▶ [Required work]: Repeat word for word the opening stretch of the entries, from the first line through the line containing "The starting design".
### Dataset records
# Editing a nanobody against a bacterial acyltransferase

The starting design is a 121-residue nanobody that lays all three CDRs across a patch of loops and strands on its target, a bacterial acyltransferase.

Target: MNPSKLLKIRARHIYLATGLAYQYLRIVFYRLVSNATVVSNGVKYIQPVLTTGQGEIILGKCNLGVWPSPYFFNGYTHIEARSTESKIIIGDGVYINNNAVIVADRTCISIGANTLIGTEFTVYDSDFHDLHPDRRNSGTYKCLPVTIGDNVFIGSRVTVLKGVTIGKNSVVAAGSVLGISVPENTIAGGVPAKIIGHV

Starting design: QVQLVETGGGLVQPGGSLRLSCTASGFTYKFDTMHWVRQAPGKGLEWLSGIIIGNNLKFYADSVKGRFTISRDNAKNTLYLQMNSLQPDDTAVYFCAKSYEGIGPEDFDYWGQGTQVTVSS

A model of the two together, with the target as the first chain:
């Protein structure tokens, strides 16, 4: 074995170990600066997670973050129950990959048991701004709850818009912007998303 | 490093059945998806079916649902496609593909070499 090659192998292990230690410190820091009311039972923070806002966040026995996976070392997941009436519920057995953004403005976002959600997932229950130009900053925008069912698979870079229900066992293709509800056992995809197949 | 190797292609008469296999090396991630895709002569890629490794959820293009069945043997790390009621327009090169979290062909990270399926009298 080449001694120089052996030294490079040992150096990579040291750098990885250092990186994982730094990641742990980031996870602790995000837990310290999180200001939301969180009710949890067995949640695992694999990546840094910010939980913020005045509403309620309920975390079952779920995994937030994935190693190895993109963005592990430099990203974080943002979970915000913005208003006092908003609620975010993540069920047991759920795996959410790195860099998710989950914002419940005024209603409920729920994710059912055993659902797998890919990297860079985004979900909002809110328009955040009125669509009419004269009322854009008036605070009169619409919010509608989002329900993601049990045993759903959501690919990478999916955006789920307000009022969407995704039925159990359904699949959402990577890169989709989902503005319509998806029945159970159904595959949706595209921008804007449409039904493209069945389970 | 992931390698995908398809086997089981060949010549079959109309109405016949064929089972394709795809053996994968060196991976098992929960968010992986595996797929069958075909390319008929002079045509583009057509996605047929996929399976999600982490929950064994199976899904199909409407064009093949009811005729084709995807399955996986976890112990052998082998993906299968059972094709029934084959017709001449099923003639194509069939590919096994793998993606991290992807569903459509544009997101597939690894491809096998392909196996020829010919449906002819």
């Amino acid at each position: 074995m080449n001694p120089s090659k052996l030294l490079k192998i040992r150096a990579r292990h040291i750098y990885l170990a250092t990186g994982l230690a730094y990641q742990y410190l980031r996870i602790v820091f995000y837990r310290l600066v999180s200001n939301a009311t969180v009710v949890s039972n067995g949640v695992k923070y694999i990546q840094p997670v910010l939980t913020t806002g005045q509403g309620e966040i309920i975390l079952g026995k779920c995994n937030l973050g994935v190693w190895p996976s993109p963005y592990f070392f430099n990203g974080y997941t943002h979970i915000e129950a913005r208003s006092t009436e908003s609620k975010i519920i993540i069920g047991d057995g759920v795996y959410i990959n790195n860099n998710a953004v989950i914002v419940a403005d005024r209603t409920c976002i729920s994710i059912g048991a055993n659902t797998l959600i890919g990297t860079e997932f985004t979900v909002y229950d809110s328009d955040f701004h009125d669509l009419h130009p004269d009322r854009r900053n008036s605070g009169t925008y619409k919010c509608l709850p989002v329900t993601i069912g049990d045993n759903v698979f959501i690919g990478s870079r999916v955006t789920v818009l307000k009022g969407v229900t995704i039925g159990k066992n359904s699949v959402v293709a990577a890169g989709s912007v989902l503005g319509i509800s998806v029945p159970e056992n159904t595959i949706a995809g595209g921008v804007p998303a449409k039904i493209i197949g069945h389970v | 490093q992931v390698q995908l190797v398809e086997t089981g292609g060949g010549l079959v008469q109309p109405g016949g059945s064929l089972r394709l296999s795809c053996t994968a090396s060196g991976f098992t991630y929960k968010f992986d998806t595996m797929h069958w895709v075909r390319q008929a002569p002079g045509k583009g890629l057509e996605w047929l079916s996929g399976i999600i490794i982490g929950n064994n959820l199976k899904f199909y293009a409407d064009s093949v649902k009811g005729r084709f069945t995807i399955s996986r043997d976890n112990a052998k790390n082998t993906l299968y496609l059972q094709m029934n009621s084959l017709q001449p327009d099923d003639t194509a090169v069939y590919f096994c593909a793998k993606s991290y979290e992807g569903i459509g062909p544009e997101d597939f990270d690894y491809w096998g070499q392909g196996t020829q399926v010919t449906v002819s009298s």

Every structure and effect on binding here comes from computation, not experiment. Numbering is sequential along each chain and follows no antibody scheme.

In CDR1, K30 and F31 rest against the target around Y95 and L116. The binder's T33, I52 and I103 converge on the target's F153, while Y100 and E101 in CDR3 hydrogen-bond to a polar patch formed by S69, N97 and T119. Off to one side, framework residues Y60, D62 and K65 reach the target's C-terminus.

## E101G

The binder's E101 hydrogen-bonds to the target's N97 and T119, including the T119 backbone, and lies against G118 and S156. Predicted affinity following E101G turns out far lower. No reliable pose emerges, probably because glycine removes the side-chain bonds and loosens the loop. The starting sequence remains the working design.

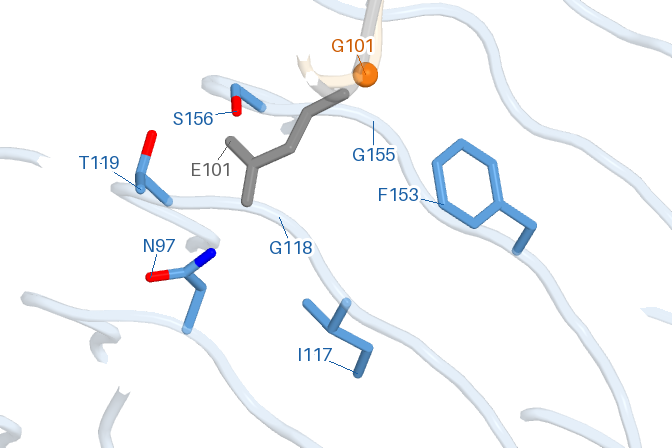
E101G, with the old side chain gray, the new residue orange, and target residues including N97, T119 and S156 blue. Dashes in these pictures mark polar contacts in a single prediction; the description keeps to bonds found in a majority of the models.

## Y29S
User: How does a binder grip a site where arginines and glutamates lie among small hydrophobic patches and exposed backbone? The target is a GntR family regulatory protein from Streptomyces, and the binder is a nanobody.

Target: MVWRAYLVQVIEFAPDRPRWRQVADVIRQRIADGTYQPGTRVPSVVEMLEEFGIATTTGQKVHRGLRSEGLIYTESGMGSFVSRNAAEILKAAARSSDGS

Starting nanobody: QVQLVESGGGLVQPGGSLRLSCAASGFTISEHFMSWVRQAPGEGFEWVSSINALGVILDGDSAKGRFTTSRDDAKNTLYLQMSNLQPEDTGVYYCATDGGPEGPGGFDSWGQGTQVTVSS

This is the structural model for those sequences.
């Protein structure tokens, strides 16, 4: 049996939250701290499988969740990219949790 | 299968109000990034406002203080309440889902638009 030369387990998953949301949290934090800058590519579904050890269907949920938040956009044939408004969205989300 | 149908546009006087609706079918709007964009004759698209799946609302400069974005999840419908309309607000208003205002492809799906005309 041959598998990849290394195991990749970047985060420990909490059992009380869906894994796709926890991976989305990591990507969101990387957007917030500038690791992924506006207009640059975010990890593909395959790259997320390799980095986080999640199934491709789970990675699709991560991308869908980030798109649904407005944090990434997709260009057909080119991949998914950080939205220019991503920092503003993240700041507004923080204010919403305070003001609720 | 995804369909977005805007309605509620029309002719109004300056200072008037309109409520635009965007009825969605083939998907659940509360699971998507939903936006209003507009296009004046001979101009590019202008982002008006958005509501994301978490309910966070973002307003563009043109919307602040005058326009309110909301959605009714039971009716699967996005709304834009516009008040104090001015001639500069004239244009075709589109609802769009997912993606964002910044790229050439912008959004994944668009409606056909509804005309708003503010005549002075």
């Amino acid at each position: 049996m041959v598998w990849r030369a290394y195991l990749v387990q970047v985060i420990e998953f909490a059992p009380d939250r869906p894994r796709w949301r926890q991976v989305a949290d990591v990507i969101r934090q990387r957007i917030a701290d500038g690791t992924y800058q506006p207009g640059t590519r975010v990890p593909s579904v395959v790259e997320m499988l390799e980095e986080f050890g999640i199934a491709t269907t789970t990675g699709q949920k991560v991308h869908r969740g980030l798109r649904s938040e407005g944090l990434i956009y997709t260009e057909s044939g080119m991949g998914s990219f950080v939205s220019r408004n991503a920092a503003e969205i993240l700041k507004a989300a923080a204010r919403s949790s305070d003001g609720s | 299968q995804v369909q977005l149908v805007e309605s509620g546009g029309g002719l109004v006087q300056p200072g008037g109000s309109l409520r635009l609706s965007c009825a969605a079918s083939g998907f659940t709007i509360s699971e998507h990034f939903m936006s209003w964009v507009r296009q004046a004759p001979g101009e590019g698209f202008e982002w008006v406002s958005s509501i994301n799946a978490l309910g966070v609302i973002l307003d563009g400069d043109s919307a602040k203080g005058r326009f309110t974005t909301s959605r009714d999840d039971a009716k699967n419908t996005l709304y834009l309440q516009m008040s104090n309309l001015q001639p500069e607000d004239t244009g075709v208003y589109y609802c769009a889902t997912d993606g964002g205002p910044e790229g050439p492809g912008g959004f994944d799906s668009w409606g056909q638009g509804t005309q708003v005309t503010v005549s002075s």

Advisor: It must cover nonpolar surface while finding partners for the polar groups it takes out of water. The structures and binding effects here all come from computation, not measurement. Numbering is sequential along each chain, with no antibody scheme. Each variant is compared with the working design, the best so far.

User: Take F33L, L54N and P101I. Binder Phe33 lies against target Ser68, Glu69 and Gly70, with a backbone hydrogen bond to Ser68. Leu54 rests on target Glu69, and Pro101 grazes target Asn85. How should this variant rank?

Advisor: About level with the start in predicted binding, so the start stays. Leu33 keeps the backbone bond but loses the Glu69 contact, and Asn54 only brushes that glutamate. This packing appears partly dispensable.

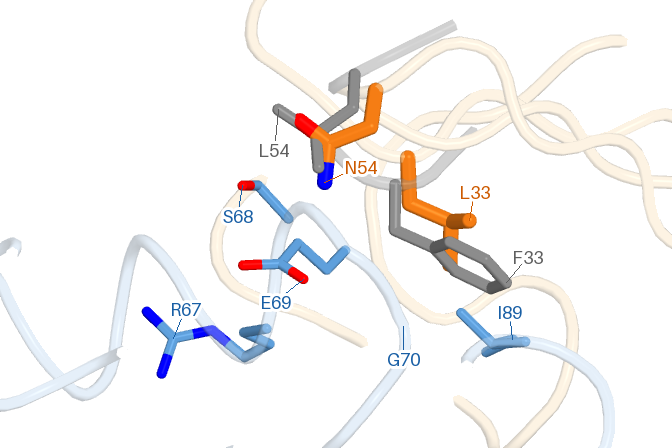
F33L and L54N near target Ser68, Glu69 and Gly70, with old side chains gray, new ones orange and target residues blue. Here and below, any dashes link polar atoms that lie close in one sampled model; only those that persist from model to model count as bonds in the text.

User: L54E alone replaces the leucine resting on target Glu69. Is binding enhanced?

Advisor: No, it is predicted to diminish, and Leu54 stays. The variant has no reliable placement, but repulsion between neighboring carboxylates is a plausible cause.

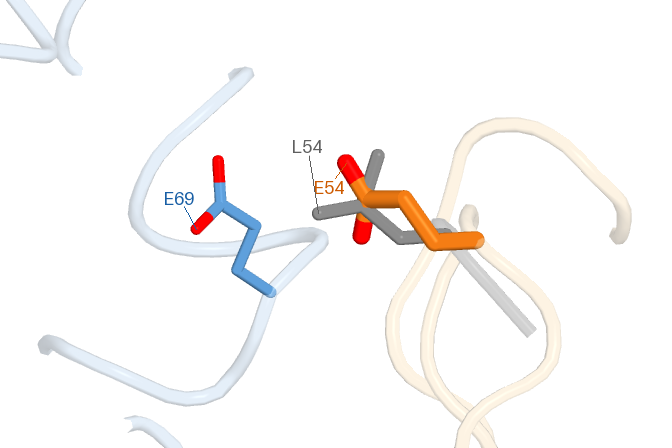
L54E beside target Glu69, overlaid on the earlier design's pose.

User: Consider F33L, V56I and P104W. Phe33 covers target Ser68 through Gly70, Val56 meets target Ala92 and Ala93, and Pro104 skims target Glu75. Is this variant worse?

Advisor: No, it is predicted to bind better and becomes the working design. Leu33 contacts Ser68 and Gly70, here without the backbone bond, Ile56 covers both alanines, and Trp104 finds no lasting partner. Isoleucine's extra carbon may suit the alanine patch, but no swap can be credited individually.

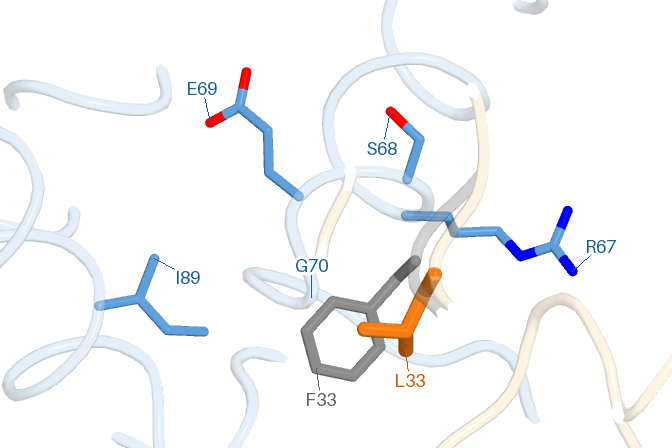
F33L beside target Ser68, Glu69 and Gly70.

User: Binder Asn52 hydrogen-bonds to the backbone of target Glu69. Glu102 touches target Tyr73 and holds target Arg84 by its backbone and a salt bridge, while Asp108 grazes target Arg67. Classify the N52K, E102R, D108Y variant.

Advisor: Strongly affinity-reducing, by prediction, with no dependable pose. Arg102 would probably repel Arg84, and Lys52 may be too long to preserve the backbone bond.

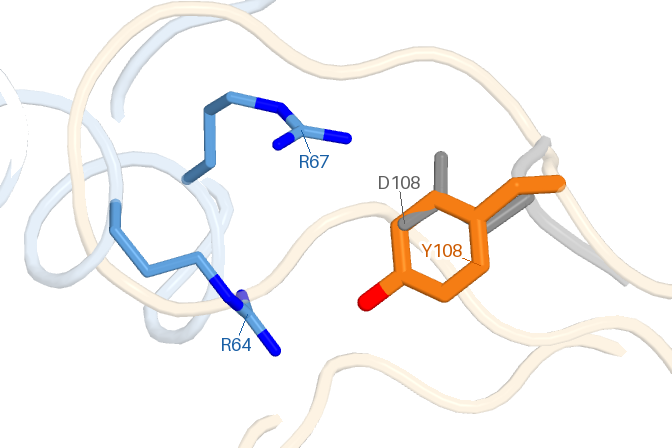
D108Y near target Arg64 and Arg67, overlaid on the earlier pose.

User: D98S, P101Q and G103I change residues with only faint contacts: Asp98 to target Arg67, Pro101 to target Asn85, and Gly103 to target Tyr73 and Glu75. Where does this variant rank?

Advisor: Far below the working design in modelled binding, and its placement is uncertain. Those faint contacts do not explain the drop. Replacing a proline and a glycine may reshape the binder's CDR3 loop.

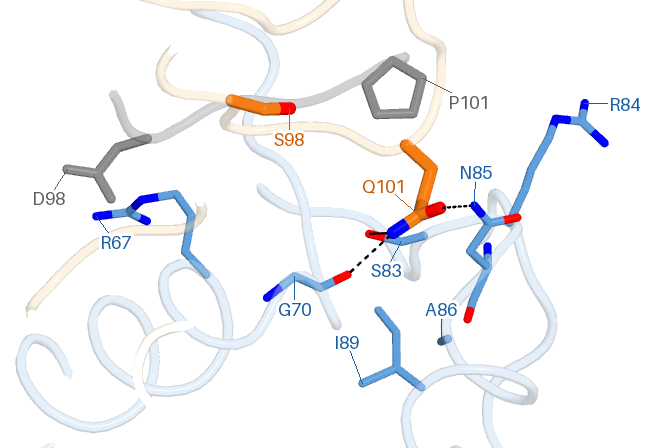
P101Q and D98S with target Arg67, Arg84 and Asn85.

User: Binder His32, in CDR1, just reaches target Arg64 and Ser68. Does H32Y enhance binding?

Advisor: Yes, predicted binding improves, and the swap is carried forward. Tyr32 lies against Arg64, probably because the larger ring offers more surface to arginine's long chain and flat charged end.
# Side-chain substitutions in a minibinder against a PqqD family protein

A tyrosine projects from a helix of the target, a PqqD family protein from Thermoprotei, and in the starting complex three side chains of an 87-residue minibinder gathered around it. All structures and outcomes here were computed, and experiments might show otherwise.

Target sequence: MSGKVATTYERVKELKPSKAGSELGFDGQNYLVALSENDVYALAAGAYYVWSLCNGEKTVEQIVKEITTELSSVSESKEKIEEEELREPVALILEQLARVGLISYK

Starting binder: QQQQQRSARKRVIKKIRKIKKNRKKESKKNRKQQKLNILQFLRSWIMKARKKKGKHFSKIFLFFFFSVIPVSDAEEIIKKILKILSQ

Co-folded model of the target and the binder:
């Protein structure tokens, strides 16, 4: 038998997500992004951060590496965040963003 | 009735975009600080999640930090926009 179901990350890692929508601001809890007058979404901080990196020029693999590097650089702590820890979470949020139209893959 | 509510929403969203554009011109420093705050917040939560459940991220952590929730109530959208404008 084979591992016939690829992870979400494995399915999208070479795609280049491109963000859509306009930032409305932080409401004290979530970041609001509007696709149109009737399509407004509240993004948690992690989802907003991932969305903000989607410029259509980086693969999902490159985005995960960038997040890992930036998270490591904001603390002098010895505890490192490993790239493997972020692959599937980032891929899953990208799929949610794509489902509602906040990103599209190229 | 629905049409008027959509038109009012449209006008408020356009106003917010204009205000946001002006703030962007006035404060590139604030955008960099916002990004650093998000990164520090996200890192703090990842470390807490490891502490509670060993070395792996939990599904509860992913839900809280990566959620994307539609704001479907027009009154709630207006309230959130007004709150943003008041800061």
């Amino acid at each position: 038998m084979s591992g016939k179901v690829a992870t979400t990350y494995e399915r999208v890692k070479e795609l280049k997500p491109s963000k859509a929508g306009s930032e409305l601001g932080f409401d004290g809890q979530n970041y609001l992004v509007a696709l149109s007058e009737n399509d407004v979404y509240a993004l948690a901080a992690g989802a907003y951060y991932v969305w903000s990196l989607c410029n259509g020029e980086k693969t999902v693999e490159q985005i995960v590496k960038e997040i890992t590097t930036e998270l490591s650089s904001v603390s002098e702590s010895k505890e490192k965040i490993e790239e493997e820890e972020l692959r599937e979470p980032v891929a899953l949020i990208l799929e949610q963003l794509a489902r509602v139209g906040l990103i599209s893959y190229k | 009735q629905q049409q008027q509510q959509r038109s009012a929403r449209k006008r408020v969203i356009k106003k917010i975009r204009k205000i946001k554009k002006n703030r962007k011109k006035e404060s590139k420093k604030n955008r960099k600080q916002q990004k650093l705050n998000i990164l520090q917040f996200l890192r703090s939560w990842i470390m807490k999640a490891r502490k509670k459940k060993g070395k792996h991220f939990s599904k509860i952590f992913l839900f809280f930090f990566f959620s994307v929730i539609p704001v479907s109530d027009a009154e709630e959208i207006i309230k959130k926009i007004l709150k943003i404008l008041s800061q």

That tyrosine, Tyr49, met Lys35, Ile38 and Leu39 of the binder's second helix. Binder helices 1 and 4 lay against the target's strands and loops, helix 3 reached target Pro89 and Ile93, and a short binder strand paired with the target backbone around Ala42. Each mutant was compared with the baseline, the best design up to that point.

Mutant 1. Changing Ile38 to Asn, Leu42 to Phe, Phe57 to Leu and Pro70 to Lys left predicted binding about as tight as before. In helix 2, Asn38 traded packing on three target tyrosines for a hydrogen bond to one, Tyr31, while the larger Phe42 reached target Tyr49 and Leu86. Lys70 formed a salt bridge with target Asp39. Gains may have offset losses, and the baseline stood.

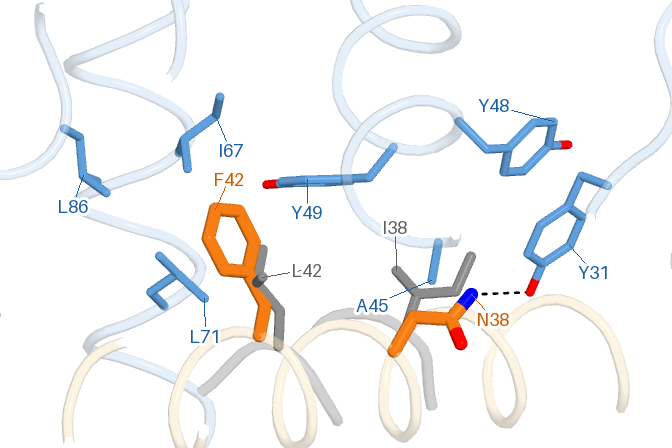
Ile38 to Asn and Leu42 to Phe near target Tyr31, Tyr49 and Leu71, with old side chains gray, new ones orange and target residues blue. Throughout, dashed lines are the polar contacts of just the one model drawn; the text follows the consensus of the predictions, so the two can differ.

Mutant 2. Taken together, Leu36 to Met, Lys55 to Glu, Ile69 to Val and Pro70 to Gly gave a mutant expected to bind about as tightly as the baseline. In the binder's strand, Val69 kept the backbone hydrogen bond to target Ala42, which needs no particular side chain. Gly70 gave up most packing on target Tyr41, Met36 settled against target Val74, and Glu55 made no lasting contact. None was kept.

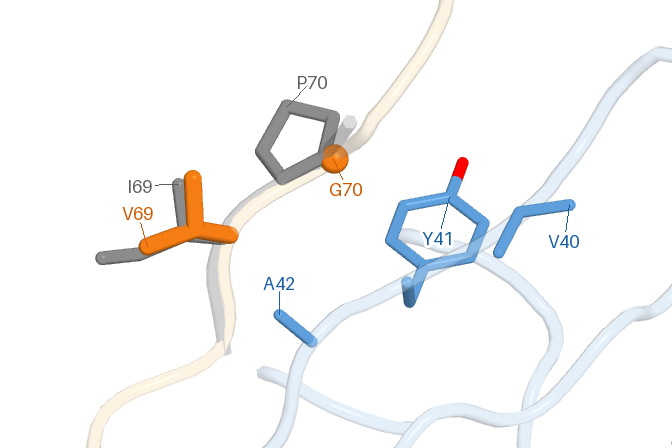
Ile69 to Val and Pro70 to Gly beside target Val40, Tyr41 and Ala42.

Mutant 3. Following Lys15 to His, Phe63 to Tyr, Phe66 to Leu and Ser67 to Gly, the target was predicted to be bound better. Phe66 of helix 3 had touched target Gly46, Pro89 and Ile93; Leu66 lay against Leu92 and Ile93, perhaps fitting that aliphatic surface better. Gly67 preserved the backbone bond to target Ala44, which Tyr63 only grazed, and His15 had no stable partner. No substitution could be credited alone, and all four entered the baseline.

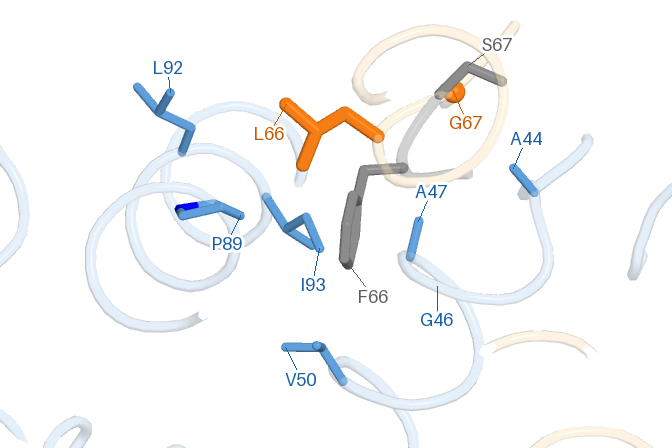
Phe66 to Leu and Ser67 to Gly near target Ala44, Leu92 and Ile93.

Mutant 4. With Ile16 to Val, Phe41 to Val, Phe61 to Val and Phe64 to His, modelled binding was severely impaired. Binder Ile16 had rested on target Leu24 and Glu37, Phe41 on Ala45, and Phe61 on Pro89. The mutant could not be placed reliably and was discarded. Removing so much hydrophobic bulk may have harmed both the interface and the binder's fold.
######
▶ [Answer for the task]:
# Editing a nanobody against a bacterial acyltransferase

The starting design is a 121-residue nanobody that lays all three CDRs across a patch of loops and strands on its target, a bacterial acyltransferase.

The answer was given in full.